:: About this task ::
Among the lines below, take the one holding "The first candidate", the one holding "F33W put a larger, fused", and all lines between them. Set them down exactly.

:: Data for this task ::
========================
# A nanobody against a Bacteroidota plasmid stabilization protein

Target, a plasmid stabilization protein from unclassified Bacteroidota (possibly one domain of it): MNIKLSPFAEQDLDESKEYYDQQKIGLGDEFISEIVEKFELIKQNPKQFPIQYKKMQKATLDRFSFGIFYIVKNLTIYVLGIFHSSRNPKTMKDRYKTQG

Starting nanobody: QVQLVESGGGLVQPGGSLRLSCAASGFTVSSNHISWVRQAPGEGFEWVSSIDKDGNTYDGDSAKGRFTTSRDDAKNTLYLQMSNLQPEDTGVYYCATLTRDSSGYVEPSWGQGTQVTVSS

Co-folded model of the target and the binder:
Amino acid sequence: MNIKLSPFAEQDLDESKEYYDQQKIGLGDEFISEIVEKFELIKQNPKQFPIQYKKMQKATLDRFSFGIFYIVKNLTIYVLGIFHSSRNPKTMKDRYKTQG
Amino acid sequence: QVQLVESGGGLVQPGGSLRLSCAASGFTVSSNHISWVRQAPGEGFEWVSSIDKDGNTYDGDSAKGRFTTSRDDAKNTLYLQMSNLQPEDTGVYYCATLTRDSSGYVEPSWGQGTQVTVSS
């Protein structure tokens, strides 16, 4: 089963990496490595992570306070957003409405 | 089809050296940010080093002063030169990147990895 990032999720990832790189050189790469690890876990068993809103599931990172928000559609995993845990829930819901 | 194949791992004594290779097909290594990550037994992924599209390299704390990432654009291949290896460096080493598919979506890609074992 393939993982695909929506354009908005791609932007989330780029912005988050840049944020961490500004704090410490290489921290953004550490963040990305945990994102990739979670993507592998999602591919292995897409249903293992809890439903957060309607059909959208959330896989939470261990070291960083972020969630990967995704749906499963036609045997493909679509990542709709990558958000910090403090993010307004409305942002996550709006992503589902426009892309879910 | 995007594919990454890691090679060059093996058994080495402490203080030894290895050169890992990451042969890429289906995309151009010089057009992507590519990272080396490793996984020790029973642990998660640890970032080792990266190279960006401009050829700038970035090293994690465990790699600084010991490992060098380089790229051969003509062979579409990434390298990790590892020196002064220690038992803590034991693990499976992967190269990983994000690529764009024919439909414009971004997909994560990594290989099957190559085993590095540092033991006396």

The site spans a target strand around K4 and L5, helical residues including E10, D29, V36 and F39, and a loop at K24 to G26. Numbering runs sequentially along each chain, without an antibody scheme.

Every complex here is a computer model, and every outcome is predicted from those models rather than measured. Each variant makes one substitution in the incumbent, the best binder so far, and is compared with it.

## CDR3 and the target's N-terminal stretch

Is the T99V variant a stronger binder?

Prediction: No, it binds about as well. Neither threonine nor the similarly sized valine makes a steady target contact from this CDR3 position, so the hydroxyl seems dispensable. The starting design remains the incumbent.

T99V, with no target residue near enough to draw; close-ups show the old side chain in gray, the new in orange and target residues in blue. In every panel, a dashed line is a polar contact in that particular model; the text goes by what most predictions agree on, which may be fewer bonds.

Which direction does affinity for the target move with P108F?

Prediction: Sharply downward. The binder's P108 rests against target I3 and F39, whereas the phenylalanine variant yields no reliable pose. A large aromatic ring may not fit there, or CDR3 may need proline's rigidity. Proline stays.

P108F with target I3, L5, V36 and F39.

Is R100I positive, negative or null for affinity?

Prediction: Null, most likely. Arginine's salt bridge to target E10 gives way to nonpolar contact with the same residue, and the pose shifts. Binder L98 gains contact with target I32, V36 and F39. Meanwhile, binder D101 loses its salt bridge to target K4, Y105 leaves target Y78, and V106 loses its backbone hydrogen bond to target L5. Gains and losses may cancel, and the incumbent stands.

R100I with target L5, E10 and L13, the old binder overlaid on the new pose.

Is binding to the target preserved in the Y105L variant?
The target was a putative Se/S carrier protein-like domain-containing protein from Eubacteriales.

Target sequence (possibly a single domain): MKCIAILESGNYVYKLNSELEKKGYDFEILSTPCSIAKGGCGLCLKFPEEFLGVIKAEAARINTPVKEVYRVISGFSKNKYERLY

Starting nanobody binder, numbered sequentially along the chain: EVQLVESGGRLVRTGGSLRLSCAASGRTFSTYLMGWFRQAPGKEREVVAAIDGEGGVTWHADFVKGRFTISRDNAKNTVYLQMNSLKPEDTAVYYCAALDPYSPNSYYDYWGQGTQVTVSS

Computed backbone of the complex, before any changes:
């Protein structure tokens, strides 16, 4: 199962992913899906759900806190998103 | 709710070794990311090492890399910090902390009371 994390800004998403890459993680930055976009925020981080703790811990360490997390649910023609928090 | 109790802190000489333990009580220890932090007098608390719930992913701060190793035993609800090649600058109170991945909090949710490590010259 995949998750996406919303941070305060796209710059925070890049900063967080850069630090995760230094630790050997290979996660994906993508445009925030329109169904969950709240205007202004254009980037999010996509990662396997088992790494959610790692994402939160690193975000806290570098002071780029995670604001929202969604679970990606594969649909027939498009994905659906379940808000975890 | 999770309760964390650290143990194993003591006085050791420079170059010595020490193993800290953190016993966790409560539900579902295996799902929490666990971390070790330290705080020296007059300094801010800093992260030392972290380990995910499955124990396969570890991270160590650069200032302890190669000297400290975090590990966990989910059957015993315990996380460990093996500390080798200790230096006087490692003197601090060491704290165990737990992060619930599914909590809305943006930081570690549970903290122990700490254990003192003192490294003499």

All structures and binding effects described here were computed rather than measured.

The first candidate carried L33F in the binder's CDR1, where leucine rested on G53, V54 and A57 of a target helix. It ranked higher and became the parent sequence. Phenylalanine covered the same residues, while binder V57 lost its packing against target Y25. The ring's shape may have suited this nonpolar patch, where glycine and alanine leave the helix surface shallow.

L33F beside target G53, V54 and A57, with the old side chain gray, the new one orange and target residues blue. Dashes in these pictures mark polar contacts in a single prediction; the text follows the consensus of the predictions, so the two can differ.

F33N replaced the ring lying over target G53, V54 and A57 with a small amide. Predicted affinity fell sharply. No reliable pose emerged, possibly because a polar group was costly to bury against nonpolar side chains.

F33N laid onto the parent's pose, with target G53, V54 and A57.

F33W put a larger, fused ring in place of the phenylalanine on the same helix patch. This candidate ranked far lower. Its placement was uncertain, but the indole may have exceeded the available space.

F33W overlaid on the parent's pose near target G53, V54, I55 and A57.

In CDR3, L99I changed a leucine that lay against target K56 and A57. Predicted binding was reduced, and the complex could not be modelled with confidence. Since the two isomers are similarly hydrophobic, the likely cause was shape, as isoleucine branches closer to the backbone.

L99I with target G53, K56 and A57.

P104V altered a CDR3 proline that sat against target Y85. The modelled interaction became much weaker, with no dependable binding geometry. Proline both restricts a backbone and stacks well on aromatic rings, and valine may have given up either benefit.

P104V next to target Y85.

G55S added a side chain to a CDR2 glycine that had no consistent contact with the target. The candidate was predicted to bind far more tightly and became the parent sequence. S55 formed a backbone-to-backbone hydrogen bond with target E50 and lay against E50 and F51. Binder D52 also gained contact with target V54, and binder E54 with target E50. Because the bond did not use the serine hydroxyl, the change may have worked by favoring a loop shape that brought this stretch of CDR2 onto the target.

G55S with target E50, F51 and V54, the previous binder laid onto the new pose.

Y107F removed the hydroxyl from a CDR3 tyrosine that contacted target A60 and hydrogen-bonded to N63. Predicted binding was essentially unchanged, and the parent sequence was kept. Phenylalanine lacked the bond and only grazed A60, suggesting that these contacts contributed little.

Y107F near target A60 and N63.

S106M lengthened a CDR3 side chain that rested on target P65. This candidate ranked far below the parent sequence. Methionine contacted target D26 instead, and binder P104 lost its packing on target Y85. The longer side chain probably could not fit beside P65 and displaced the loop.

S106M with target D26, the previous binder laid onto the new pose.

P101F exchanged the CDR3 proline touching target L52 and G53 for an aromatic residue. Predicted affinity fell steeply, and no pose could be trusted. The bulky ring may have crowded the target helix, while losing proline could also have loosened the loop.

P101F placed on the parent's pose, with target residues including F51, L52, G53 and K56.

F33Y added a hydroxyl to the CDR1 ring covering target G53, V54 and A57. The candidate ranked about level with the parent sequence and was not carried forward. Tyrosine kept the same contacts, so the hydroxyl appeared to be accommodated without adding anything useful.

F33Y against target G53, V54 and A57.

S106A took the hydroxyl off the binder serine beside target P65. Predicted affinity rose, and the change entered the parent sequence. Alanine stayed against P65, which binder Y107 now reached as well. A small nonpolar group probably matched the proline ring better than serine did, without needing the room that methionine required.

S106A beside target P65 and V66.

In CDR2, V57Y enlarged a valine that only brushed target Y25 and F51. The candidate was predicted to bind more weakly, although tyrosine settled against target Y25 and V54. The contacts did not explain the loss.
========================
:: Exercise answer ::
The first candidate carried L33F in the binder's CDR1, where leucine rested on G53, V54 and A57 of a target helix. It ranked higher and became the parent sequence. Phenylalanine covered the same residues, while binder V57 lost its packing against target Y25. The ring's shape may have suited this nonpolar patch, where glycine and alanine leave the helix surface shallow.

L33F beside target G53, V54 and A57, with the old side chain gray, the new one orange and target residues blue. Dashes in these pictures mark polar contacts in a single prediction; the text follows the consensus of the predictions, so the two can differ.

F33N replaced the ring lying over target G53, V54 and A57 with a small amide. Predicted affinity fell sharply. No reliable pose emerged, possibly because a polar group was costly to bury against nonpolar side chains.

F33N laid onto the parent's pose, with target G53, V54 and A57.

F33W put a larger, fused ring in place of the phenylalanine on the same helix patch. This candidate ranked far lower. Its placement was uncertain, but the indole may have exceeded the available space.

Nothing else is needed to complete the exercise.